• Exercise prompt: Lines containing "rests" should be pulled from the material below.

——

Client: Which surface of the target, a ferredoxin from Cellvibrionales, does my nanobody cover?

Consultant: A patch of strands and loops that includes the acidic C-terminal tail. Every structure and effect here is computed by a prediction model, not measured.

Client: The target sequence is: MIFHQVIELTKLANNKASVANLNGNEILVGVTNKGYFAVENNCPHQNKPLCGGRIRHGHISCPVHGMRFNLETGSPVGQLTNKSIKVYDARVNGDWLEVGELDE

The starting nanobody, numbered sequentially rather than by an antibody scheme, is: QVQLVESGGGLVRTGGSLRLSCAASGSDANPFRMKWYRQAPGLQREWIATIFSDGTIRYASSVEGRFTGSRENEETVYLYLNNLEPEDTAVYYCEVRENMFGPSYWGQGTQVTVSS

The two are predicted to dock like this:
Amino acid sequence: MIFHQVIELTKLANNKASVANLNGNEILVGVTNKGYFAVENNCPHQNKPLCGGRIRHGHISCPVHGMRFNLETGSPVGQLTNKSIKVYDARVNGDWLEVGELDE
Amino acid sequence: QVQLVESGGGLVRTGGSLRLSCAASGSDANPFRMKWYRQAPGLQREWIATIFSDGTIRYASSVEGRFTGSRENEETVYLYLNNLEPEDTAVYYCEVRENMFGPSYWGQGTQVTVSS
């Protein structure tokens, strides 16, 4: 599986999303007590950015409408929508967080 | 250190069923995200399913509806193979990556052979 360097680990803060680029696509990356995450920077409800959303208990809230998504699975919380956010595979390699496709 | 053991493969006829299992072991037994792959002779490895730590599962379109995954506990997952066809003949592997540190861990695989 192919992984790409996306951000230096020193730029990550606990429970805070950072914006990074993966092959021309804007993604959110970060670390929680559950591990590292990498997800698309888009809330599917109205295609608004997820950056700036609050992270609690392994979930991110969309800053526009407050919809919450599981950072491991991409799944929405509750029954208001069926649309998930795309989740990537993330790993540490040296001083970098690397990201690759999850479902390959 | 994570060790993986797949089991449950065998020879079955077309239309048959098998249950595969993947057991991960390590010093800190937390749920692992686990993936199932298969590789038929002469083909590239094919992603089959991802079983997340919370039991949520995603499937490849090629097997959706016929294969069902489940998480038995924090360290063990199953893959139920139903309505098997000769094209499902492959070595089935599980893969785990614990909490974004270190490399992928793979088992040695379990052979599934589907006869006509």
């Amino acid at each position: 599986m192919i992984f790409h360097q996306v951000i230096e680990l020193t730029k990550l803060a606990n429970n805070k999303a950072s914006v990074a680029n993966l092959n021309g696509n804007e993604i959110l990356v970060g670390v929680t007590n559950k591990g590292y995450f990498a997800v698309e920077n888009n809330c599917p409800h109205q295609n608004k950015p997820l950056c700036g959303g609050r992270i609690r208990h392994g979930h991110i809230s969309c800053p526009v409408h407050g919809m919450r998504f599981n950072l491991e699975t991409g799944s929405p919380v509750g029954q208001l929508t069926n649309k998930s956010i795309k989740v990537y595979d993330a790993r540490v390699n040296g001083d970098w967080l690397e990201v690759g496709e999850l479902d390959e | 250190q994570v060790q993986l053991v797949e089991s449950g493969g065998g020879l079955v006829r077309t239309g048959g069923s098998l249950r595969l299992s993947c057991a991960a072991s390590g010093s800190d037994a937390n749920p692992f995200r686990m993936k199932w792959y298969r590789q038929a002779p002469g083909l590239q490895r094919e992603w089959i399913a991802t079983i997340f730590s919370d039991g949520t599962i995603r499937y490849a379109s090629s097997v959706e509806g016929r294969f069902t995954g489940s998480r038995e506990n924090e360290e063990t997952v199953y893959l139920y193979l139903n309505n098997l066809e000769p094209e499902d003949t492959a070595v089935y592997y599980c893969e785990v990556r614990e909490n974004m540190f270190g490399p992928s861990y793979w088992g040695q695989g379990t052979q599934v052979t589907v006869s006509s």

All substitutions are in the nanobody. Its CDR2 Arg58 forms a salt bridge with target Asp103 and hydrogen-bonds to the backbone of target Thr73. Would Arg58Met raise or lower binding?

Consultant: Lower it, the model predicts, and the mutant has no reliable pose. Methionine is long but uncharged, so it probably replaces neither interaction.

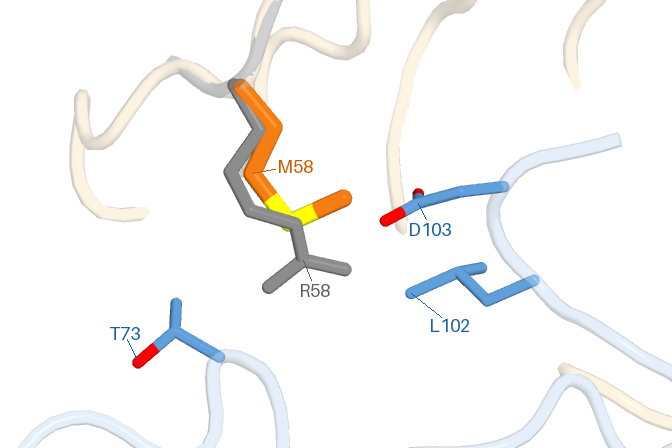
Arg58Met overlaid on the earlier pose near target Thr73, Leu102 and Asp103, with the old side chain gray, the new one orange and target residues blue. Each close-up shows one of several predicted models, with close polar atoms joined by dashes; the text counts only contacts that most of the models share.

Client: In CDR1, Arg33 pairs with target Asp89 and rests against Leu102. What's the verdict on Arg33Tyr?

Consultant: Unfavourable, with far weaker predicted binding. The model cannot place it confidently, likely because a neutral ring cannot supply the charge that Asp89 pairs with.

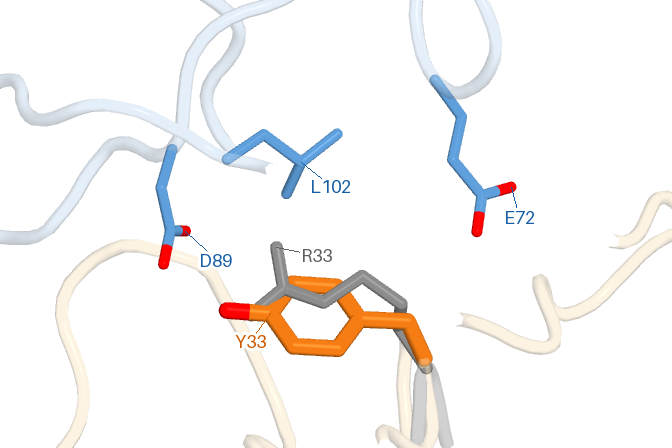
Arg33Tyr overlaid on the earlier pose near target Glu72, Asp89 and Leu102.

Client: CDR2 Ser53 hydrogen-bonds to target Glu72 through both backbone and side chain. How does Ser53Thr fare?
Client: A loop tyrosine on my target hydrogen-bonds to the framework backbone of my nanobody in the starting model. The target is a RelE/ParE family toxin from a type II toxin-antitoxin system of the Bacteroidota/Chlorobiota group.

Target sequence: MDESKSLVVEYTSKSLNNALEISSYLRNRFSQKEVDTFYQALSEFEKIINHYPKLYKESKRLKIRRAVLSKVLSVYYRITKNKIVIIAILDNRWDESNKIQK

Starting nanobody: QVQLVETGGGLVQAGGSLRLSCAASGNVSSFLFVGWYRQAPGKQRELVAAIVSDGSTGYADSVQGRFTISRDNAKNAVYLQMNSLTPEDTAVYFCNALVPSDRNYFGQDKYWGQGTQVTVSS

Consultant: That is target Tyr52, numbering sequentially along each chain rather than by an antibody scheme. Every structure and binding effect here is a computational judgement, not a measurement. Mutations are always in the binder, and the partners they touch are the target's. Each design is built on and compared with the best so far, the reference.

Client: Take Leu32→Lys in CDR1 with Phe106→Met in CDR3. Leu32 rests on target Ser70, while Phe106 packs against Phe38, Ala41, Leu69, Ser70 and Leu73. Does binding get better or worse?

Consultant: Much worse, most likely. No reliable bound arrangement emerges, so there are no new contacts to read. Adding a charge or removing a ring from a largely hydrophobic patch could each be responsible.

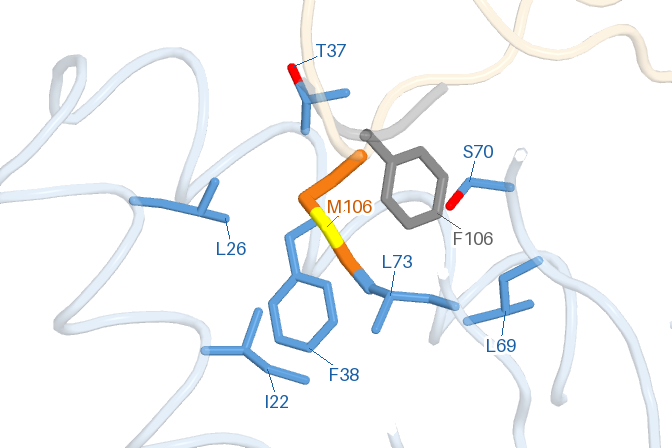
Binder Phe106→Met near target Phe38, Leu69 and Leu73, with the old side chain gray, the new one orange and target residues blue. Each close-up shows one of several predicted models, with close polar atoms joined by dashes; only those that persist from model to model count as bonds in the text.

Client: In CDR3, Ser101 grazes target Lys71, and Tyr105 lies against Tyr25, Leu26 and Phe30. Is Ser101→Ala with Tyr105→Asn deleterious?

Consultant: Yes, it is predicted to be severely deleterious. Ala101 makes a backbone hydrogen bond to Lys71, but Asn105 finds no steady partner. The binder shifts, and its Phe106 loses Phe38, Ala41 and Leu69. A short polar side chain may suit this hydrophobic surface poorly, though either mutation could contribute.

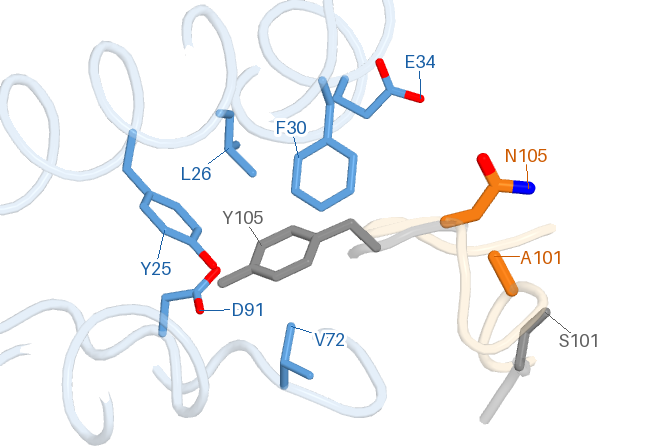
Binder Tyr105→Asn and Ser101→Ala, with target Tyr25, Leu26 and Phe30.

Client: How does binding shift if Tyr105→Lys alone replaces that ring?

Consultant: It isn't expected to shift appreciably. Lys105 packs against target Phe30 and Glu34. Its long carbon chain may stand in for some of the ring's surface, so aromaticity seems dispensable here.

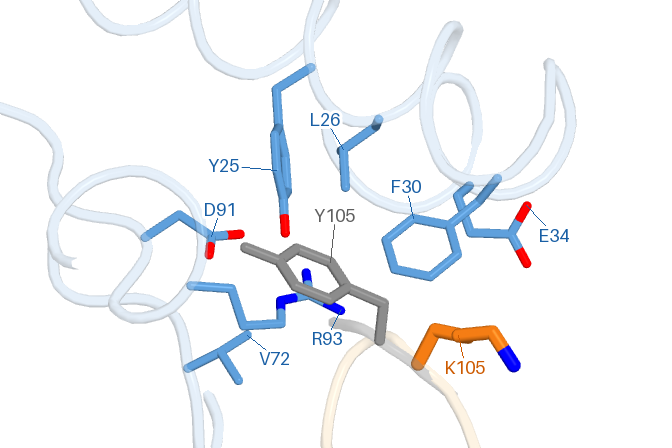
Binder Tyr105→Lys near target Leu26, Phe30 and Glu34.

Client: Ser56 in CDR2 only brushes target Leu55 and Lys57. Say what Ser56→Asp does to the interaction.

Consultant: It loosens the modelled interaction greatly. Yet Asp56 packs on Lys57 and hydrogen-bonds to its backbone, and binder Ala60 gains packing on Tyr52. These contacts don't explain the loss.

——

• Answer space:
Client: In CDR1, Arg33 pairs with target Asp89 and rests against Leu102. What's the verdict on Arg33Tyr?
Client: Take Leu32→Lys in CDR1 with Phe106→Met in CDR3. Leu32 rests on target Ser70, while Phe106 packs against Phe38, Ala41, Leu69, Ser70 and Leu73. Does binding get better or worse?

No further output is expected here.